Ces changements d’objectifs et de technologies peuvent aussi être institués par la mise en problème de la technologie, c’est-à-dire par la friction potentielle entre la technologie et les valeurs et les finalités de l’éducation. C’est par le moment de l’initiative que la friction produit de la nouveauté sous la forme de nouvelles concrétisations pour la technologie. La technologie qui passe par ce processus de dévoilement acquiert de nouvelles significations, ce qui explique pourquoi la technologie et l’objectif changent en cours de route. Le moment de l’initiative est une phase d’investissement du sujet qui en changeant le code technologique, en rendant la technologie plus concrète, se transforme lui-même (Se pouvoir) tout en agissant sur la possibilité de l’Autre. Ainsi, le carré autour de l’initiative représente un espace pédagogique alternatif de la technologie où la technologie n’est pas uniquement un moyen pour l’acquisition d’une compétence (comme dans la figure 1), mais aussi une technologie de soi qui change la technologie (concrétisation) et le citoyen-acteur (éducation) selon des valeurs et les finalités de l’éducation.

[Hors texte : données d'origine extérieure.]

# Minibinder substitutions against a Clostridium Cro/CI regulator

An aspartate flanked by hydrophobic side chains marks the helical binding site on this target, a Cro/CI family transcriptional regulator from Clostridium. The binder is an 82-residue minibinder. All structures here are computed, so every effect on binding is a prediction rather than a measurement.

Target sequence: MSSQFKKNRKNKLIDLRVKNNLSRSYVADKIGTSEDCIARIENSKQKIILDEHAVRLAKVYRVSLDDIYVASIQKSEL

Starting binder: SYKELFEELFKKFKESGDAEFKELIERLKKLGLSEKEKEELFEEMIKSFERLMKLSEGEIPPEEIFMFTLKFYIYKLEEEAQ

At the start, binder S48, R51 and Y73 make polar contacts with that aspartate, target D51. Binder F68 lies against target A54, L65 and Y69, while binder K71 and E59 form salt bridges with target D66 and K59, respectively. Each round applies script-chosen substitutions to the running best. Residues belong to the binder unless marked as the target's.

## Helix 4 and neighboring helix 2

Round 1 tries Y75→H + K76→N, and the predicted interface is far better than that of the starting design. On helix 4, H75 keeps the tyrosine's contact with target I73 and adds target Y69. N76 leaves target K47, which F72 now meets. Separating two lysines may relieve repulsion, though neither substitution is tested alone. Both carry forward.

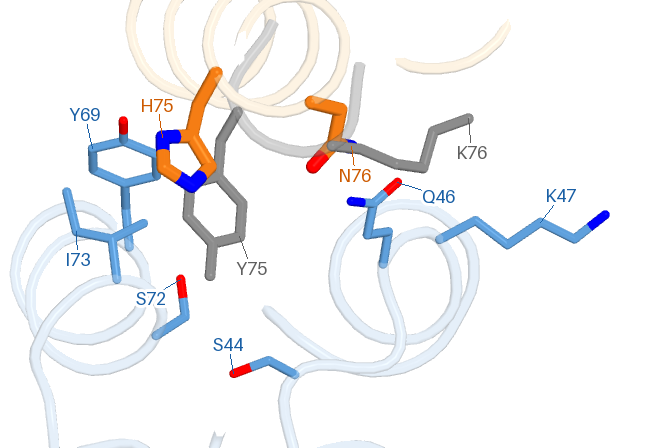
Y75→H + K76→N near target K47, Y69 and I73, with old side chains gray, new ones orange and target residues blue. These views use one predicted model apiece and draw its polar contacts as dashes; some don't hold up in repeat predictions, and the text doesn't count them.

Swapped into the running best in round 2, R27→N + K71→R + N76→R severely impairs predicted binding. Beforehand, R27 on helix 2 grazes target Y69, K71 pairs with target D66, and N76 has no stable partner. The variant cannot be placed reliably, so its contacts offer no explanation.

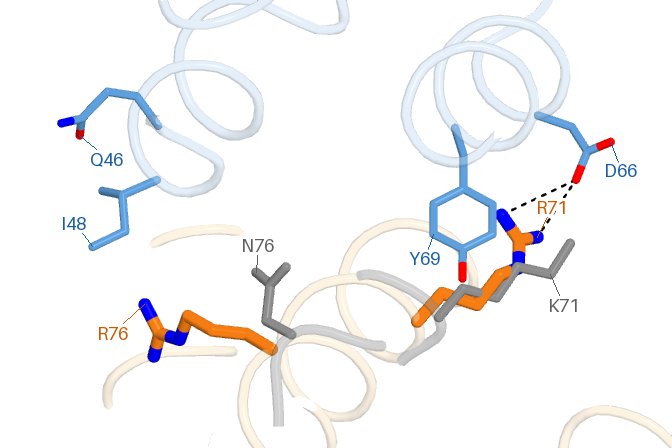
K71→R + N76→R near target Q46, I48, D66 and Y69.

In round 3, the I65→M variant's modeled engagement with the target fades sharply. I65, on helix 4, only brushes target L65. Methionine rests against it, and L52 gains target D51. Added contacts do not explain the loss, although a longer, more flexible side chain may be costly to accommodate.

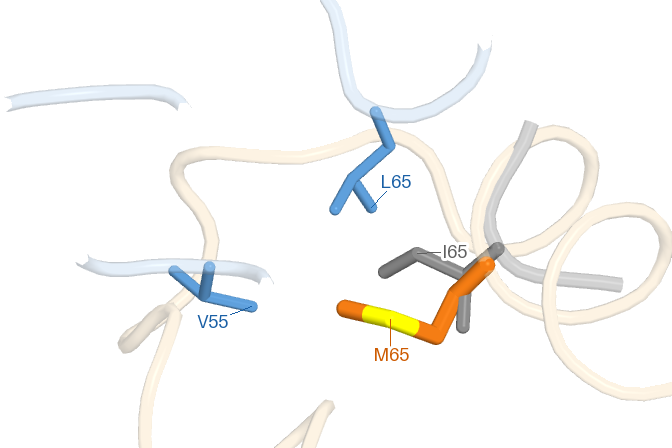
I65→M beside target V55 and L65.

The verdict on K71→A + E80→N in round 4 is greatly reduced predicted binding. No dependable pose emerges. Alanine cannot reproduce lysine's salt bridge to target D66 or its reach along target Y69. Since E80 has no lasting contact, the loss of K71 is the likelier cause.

Ce schéma (figure 2) représente aussi ce que nous pourrions nommer une attitude, ou encore plus spécifiquement un éthos. Ce qui change entre les schémas 1 et 2 n’est pas l’objectif de départ. Ce qui change, c’est la place du problème et la présence de l’initiative. Le moment de l’initiative, qui est aussi un pouvoir d’affirmation, permet de transformer, de décoder et de recoder une technologie qui nous transforme par la suite, à la manière d’une technologie de soi.

6. En conclusion

Il est certain que la technologie demande un apprentissage des fonctions. Un logiciel de traitement de texte, un marteau ou une voiture sont intéressants dans la mesure où un texte est produit, où une table est réparée et où une personne se déplace. Tout fonctionne bien si on ne tient pas compte de ce que Latour (2000) nomme, en référence à Deleuze, les nombreux plis de la technologie que sont l’espace, le temps et les actants, ou de l’humain asservi dans la machine (Feenberg, 2004 ; Simondon, 1989 ; Winner, 2002). L’aspect fonctionnel de la technologie fonctionne, mais il cache le régime de pouvoir et les nombreuses ramifications qui l’on vu naître. C’est par un malaise, ou plus spécifiquement une friction qu’il est possible d’entrer en relation de pouvoir avec cet aspect de la technologie. Les frictions entre les inclinaisons de la technologie (Daignault, 2005) et les valeurs et les finalités de l’éducation ne doivent pas mener à un refus de la technologie, mais à une concrétisation de la technologie, c’est-à-dire à une technologie dont les usages et la signification répondent aux besoins et aux valeurs des sujets, qu’ils soient enseignants ou étudiants. Là où on pourrait penser qu’il est question simplement de préférences s’ouvre plutôt un espace pédagogique où « la fin justifie les moyens », est délaissé au profit de la formule « les moyens justifient la fin ».